Segment Open

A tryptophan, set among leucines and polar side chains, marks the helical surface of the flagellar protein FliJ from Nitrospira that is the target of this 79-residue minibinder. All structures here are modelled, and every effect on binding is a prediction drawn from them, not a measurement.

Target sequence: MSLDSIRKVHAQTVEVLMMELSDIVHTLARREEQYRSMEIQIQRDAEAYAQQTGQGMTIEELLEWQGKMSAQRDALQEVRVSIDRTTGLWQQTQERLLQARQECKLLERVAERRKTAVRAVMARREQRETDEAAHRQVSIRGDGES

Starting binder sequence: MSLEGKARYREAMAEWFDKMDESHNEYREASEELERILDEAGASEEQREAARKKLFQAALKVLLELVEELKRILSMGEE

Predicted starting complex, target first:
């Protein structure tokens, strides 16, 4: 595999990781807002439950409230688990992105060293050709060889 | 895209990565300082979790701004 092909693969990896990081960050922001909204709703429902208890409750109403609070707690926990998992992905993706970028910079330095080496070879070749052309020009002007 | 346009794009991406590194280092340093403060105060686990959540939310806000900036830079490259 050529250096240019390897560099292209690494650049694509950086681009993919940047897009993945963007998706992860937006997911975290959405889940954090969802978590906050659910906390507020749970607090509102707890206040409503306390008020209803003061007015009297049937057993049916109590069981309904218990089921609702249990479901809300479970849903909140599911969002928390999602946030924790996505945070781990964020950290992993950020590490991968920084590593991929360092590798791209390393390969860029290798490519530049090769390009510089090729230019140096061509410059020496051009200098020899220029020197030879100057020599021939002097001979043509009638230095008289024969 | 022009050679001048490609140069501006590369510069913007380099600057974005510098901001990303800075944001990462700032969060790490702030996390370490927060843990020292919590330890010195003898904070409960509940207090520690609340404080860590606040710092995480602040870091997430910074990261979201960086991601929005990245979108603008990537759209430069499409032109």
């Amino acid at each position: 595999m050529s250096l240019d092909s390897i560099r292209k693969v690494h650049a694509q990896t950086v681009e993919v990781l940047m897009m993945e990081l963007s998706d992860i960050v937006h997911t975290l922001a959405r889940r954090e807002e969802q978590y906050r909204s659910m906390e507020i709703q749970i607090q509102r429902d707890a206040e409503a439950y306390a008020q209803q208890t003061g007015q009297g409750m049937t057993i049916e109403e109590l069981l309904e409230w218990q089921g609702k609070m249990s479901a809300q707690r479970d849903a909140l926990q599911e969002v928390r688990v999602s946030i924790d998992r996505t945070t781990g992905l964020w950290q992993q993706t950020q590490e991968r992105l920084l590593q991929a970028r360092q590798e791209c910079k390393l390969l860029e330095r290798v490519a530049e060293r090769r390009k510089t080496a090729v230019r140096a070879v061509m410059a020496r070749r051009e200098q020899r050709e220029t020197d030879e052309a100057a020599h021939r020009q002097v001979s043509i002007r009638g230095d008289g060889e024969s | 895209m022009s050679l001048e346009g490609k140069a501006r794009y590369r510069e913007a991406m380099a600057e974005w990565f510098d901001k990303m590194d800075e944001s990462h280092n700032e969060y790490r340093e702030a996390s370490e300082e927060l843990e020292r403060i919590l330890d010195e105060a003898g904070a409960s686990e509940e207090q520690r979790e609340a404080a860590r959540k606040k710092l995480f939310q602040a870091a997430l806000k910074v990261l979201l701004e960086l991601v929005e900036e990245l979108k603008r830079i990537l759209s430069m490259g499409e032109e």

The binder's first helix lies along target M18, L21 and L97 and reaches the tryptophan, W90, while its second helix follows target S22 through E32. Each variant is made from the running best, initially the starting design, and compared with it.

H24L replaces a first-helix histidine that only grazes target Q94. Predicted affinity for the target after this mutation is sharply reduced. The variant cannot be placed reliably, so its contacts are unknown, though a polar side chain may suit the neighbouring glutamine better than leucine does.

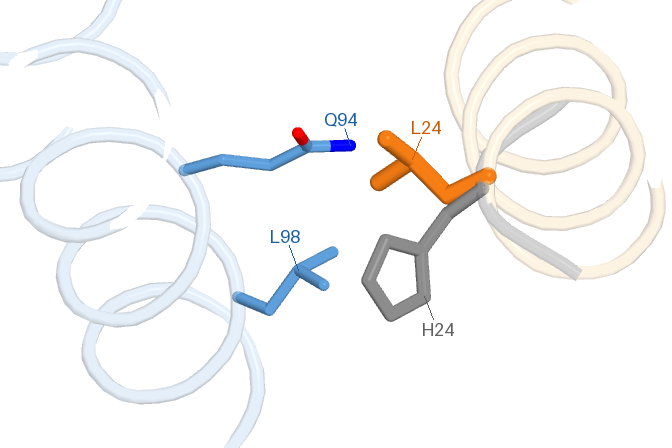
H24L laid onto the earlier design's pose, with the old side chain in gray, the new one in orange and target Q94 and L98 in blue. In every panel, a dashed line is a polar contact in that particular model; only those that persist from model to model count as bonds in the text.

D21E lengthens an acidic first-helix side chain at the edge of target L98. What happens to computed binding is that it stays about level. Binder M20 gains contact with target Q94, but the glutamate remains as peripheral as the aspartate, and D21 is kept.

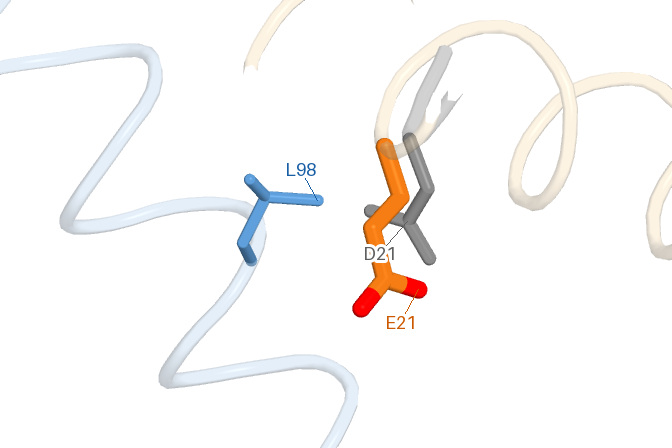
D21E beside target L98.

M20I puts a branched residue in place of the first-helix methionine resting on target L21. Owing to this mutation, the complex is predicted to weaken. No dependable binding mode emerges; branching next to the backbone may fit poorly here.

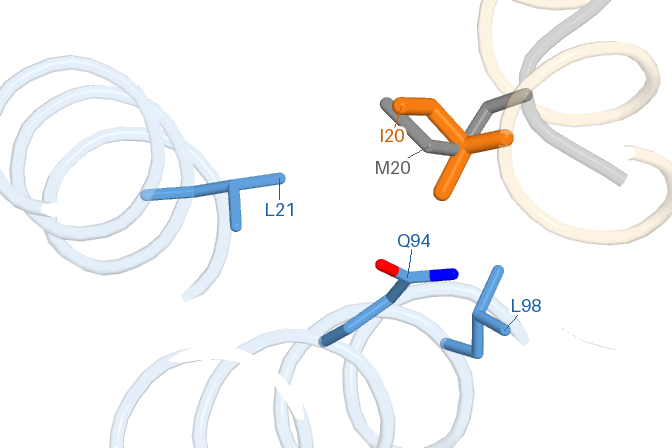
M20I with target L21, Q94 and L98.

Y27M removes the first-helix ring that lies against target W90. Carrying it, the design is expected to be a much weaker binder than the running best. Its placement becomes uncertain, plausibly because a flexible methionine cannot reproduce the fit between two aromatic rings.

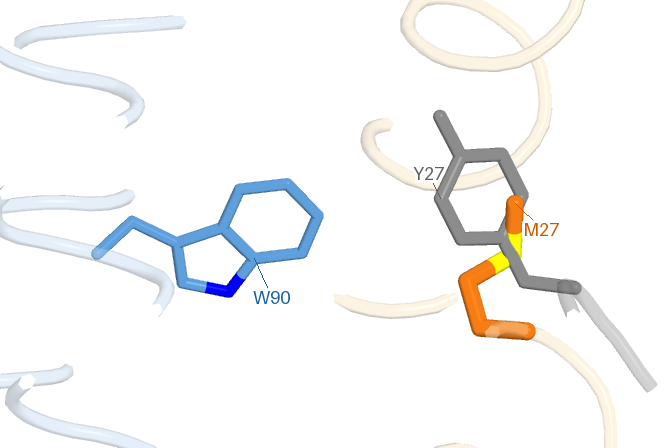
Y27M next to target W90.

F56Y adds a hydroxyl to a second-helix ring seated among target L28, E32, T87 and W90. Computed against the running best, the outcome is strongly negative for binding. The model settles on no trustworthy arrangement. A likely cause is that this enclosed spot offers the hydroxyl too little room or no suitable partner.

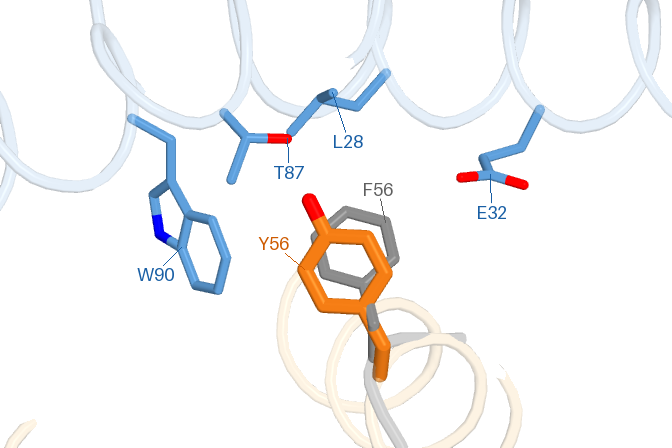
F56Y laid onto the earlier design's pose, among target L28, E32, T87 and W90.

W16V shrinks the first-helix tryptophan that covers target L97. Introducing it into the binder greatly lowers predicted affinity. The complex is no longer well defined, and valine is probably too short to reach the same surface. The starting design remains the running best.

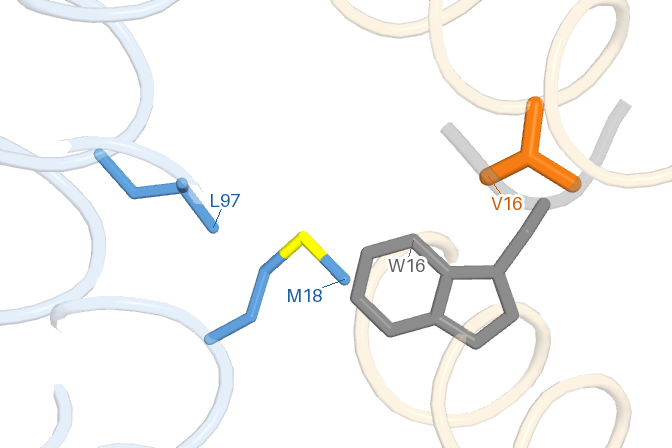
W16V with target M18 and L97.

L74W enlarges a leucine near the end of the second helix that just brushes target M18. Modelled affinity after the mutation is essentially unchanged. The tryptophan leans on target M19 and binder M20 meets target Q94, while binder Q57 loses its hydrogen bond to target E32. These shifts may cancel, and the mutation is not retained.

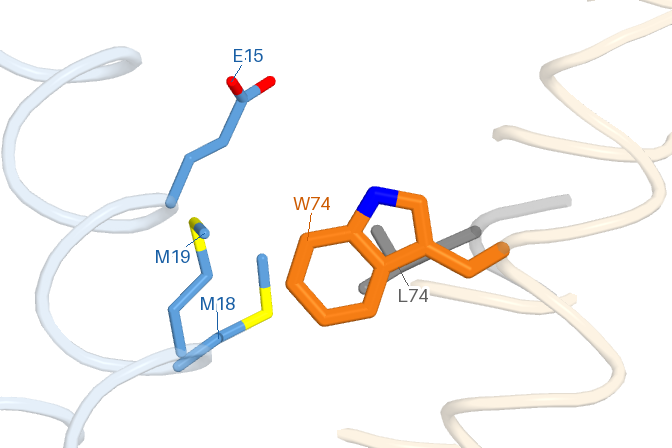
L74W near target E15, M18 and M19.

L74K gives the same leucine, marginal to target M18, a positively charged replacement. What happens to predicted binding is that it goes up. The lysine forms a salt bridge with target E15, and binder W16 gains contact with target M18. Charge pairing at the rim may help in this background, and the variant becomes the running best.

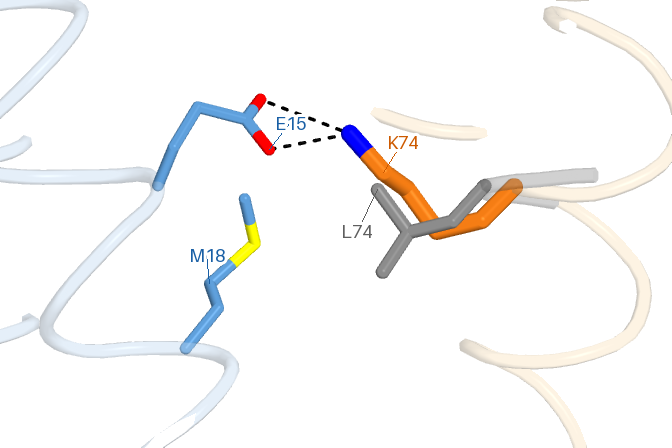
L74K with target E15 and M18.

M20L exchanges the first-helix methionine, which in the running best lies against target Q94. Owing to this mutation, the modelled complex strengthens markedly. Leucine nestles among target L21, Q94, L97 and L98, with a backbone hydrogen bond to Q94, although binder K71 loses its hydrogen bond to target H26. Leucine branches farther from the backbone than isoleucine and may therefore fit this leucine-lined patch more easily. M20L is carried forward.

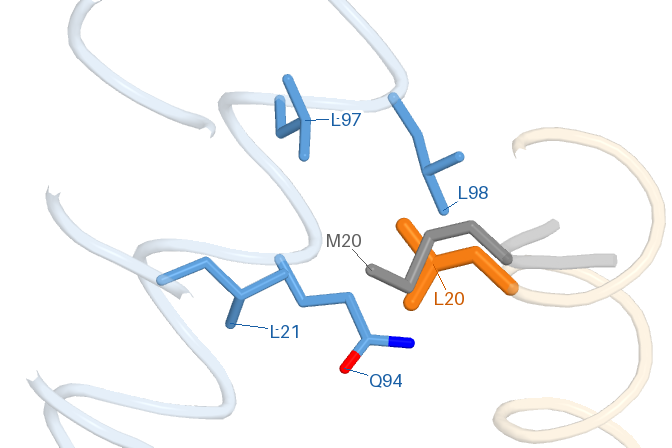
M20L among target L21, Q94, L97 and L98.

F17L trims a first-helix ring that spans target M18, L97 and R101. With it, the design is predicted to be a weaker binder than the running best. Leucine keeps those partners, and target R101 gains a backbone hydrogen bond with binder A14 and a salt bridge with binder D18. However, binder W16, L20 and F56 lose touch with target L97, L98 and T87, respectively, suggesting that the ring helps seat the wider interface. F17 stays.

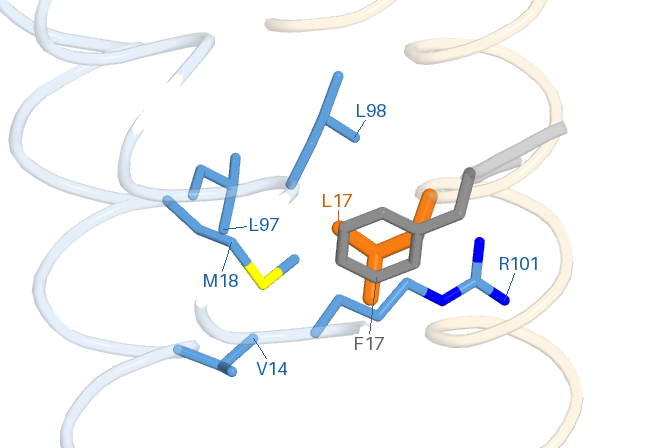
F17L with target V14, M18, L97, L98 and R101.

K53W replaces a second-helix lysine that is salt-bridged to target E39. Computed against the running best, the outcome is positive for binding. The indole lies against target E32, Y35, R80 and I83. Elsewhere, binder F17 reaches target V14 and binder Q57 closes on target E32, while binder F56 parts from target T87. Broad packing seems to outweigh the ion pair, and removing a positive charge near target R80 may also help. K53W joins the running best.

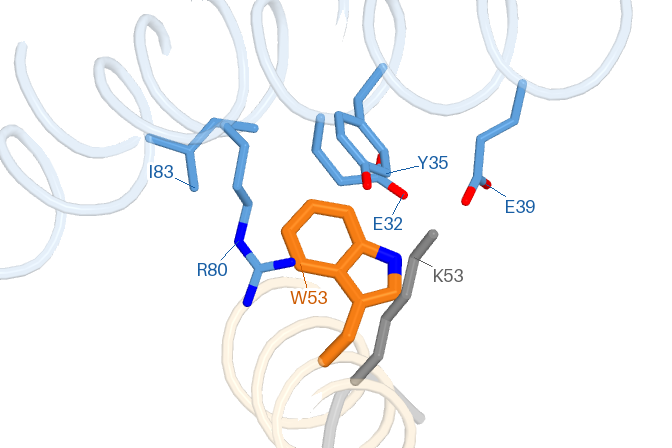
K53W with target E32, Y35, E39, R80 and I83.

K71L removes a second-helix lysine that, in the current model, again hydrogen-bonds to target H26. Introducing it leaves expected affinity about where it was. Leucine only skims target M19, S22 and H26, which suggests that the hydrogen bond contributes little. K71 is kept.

Segment Closed

* **Description of the task**
Copy every line of the listing that contains the word "against".

* **Response to the task**
Y27M removes the first-helix ring that lies against target W90. Carrying it, the design is expected to be a much weaker binder than the running best. Its placement becomes uncertain, plausibly because a flexible methionine cannot reproduce the fit between two aromatic rings.
F56Y adds a hydroxyl to a second-helix ring seated among target L28, E32, T87 and W90. Computed against the running best, the outcome is strongly negative for binding. The model settles on no trustworthy arrangement. A likely cause is that this enclosed spot offers the hydroxyl too little room or no suitable partner.
M20L exchanges the first-helix methionine, which in the running best lies against target Q94. Owing to this mutation, the modelled complex strengthens markedly. Leucine nestles among target L21, Q94, L97 and L98, with a backbone hydrogen bond to Q94, although binder K71 loses its hydrogen bond to target H26. Leucine branches farther from the backbone than isoleucine and may therefore fit this leucine-lined patch more easily. M20L is carried forward.
K53W replaces a second-helix lysine that is salt-bridged to target E39. Computed against the running best, the outcome is positive for binding. The indole lies against target E32, Y35, R80 and I83. Elsewhere, binder F17 reaches target V14 and binder Q57 closes on target E32, while binder F56 parts from target T87. Broad packing seems to outweigh the ion pair, and removing a positive charge near target R80 may also help. K53W joins the running best.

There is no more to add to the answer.